Alabama State Federation v. McAdory, 325 U.S. 450, 461, and that state statutes will always be construed, if possible, to save their constitutionality despite the plausibility of different but unconstitutional interpretation of the language. Thus, the Court recently reaffirmed the principle in Oil etc., Workers Unions v. Missouri, 361 U.S. 363, 370:

When that claim is litigated, it will be subject to review, but it is not for us now to anticipate its outcome. "‘Constitutional questions are not to be dealt with abstractly.' . . . They will not be anticipated, but will be dealt with only as they are appropriately raised upon a record before us. . . . Nor will we assume in advance that a State will so construe its law as to bring it into conflict with the federal Constitution or an act of Congress." Allen-Bradley Local v. Wisconsin Board, 315 U.S. 740, at 746.

^ . The court instructed the jury that

The word "addicted" means strongly disposed to some taste or practice or habituated, especially to drugs. In order to inquire as to whether a person is addicted to the use of narcotics is in effect an inquiry as to his habit in that regard. . . . To use them often or daily is, according to the ordinary acceptance of those words, to use them habitually.

^ . This is not a case where a defendant is convicted "even though he has never touched any narcotic drug within the State or been guilty of any irregular behavior there." The evidence was that appellant lived and worked in Los Angeles. He admitted before trial that he had used narcotics for three or four months, three or four times a week, usually at his place with his friends. He stated to the police that he had last used narcotics at 54th and Central in the City of Los Angeles on January 27, 8 days before his arrest. According to the State's expert, no needle mark or scab found on appellant's arms was newer than 3 days old, and the most recent mark might have been as old as 10 days, which was consistent with appellant's own pretrial admissions. The State's evidence was that appellant had used narcotics at least 7 times in the 15 days immediately preceding his arrest.

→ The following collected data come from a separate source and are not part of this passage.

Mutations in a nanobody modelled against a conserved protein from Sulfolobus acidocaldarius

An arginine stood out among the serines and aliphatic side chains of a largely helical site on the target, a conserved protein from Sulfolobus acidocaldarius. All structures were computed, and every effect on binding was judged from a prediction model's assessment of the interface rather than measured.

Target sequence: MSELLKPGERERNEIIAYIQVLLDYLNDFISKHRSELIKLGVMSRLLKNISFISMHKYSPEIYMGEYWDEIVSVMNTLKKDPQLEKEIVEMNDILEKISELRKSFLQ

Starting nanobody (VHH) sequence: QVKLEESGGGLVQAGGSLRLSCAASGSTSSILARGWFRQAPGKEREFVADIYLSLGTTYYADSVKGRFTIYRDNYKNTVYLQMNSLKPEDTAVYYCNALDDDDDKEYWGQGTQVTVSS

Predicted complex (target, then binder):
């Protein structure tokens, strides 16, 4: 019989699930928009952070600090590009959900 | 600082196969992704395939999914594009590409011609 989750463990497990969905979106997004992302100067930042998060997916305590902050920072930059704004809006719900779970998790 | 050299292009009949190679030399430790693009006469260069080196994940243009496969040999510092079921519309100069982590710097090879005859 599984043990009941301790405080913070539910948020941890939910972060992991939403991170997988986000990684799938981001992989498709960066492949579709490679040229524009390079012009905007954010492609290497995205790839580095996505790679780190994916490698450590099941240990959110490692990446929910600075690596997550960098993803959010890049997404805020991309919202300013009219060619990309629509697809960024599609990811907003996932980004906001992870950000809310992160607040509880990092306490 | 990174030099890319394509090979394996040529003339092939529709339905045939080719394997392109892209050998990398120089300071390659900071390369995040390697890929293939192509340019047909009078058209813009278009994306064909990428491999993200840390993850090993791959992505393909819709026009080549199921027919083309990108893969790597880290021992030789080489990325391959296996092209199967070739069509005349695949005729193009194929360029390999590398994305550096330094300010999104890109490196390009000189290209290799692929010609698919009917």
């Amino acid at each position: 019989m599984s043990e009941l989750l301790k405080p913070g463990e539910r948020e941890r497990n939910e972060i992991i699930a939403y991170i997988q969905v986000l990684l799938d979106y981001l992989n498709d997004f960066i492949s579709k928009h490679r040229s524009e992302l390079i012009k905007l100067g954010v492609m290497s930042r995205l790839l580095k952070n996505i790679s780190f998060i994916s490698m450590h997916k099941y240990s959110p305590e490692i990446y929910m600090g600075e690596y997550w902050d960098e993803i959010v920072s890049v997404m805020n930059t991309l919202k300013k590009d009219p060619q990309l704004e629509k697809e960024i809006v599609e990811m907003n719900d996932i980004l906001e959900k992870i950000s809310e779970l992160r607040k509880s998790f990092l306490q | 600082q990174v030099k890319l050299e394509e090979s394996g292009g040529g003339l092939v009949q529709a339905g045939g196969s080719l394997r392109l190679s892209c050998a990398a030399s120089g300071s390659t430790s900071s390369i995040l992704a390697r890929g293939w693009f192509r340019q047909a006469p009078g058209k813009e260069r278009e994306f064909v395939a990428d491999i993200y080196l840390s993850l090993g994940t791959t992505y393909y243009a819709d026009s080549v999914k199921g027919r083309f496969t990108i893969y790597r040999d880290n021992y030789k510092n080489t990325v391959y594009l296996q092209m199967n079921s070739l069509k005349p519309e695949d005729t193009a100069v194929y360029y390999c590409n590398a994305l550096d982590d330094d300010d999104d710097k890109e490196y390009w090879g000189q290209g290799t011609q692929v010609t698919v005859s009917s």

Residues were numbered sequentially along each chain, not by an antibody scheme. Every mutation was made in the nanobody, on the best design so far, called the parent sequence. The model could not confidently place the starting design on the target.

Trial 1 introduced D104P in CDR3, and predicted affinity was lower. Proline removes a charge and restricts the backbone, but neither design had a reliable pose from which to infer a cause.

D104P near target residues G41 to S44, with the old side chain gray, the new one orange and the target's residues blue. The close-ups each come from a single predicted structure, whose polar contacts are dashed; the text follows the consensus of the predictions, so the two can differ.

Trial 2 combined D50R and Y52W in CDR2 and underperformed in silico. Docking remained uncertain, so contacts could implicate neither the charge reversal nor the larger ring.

^ . The typical case under the narcotics statute, as the State made clear in its brief and argument, is the one where the defendant makes no admissions, as he did in this case, and the only evidence of use or addiction is presented by an expert who, on the basis of needle marks and scabs or other physical evidence revealed by the body of the defendant, testifies that the defendant has regularly taken narcotics in the recent past. See, e.g., People v. Williams, 164 Cal.App.2d Supp. 858, 331 P.2d 251; People v. Garcia, 122 Cal.App.2d Supp. 962, 266 P.2d 233; People v. Ackles, 147 Cal.App.2d 40, 304 P.2d 1032. Under the local venue requirements, a conviction for simple use of narcotics may be had only in the county where the use took place, People v. Garcia, supra, and, in the usual case, evidence of the precise location of the use is lacking. Where the charge is addiction, venue under § 11721 of the Health and Safety Code may be laid in any county where the defendant is found. People v. Ackles, supra, 147 Cal.App.2d, at 42-43, 304 P.2d at 1033, distinguishing People v. Thompson, 144 Cal.App.2d Supp. 854, 301 P.2d 313. Under California law, a defendant has no constitutional right to be tried in any particular county, but, under statutory law, with certain exceptions, "an accused person is answerable only in the jurisdiction where the crime, or some part or effect thereof, was committed or occurred." People v. Megladdery, 40 Cal.App.2d 748, 762, 106 P.2d 84, 92. A charge of narcotics addiction is one of the exceptions, and there are others. See, e.g., §§ 781, 784, 785, 786, 788, Cal.Penal Code. Venue is to be determined from the evidence and is for the jury, but it need not be proved beyond a reasonable doubt. People v. Megladdery, supra, 40 Cal.App.2d, at 764, 106 P.2d, at 93. See People v. Bastio, 55 Cal.App.2d 615, 131 P.2d 614; People v. Garcia, supra. In reviewing convictions in narcotics cases, appellate courts view the evidence of venue "in the light most favorable to the judgment." People v. Garcia, supra.

^ . Health and Safety Code § 11391 expressly permits and contemplates the medical treatment of narcotics addicts confined to jail.